On the other hand, the Court's 2007 decision in Ledbetter v. Goodyear Tire and Rubber holds that "The fact that pre-charging period discrimination adversely affects the calculation of a neutral factor like seniority … that is used in determining future pay does not mean that each new paycheck constitutes a new violation and restarts the EEOC charging period", which would mean that the claims may fail.

Either way, it is an interesting case.

Tuesday, November 25, 2008

Take Proper Care with Layoffs

With the economy spiraling downwards, many companies have chosen to layoff staff in an effort to reduce costs or to streamline operations. Layoffs raise a number of legal issues that make it imprudent to simply let an employee go without forethought.

1. If you plan on offering an employee severance, you must consider that if the offer differs between similarly situated employees (either offered in the past or at the same time), you may run afoul of the federal employment discrimination laws. You must be mindful of laying off persons in protected classes, such as race, religion, disability, national origin, or sex.
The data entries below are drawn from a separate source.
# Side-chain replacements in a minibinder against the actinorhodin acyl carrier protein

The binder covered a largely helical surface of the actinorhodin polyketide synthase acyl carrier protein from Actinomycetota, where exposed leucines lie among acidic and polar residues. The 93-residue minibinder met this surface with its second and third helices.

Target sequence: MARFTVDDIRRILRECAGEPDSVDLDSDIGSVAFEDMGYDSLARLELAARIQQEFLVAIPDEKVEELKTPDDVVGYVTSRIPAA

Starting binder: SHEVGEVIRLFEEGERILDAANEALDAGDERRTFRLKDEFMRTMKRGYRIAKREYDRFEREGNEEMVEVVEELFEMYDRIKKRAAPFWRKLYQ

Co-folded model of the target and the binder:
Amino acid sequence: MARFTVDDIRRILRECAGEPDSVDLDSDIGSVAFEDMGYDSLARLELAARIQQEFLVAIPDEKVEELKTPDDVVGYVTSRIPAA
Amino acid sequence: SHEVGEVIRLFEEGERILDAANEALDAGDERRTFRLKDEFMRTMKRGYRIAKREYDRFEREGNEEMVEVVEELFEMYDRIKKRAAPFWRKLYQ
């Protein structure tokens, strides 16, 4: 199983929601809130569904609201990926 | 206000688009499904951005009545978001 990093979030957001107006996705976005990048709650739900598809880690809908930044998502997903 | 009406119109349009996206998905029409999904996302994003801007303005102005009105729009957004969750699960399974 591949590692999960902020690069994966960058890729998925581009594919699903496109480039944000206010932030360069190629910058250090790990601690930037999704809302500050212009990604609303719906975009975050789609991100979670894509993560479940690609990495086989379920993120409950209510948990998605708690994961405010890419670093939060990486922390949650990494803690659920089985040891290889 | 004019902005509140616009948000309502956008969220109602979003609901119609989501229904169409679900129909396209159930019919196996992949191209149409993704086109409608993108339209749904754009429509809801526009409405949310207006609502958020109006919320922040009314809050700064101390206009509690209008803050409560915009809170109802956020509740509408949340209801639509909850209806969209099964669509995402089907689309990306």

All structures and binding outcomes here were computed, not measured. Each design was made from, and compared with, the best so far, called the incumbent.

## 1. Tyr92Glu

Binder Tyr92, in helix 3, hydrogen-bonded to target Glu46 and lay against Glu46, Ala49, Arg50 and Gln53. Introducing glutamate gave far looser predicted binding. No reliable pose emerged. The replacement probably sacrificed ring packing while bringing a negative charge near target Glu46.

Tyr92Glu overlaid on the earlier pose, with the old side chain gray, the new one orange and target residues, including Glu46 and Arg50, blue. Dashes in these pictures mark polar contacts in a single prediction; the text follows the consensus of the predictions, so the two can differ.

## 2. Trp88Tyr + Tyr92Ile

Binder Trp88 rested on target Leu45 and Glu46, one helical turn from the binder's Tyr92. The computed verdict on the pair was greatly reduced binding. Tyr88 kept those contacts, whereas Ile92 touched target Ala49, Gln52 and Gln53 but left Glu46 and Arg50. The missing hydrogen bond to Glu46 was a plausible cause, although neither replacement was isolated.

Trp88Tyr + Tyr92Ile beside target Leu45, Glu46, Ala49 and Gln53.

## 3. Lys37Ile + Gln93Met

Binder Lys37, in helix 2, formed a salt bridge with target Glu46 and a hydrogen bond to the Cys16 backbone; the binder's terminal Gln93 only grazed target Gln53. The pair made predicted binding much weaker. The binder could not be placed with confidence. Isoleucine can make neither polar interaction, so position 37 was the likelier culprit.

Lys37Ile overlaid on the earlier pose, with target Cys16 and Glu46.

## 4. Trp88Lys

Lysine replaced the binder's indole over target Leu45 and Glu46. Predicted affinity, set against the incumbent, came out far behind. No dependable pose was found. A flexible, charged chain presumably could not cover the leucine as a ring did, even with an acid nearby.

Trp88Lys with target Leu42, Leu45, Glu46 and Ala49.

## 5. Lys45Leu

If you offer a lesser severance to an employee in a protected class, you may be facing an EEOC discrimination charge.

2. Severance agreements must comply with certain laws and contain certain disclosures in order to be legally enforceable. This is particularly true when you are offering severance to an employee over the age of 40. The Older Workers' Benefit Protection Act which is contained within the Age Discrimination in Employment Act, contains certain requirements that mandate an employee be able to make a "knowing and voluntary waiver" if the severance is in exchange for giving up any claims against the company that the employee might have.

3. If you are closing an entire facility or laying off a group of employees, you may be required to give 60 days notice prior to the layoffs under WARN Act.

4. If you have laid off employees based on "least best" performers, you should have solid documentation to support the reasons why the employee was a low performer. If you have not maintained documentation on performance, you will have difficulty in challenging an unemployment claim or in justifying why you laid a certain employee off over another (which again, may get into a discrimination claim).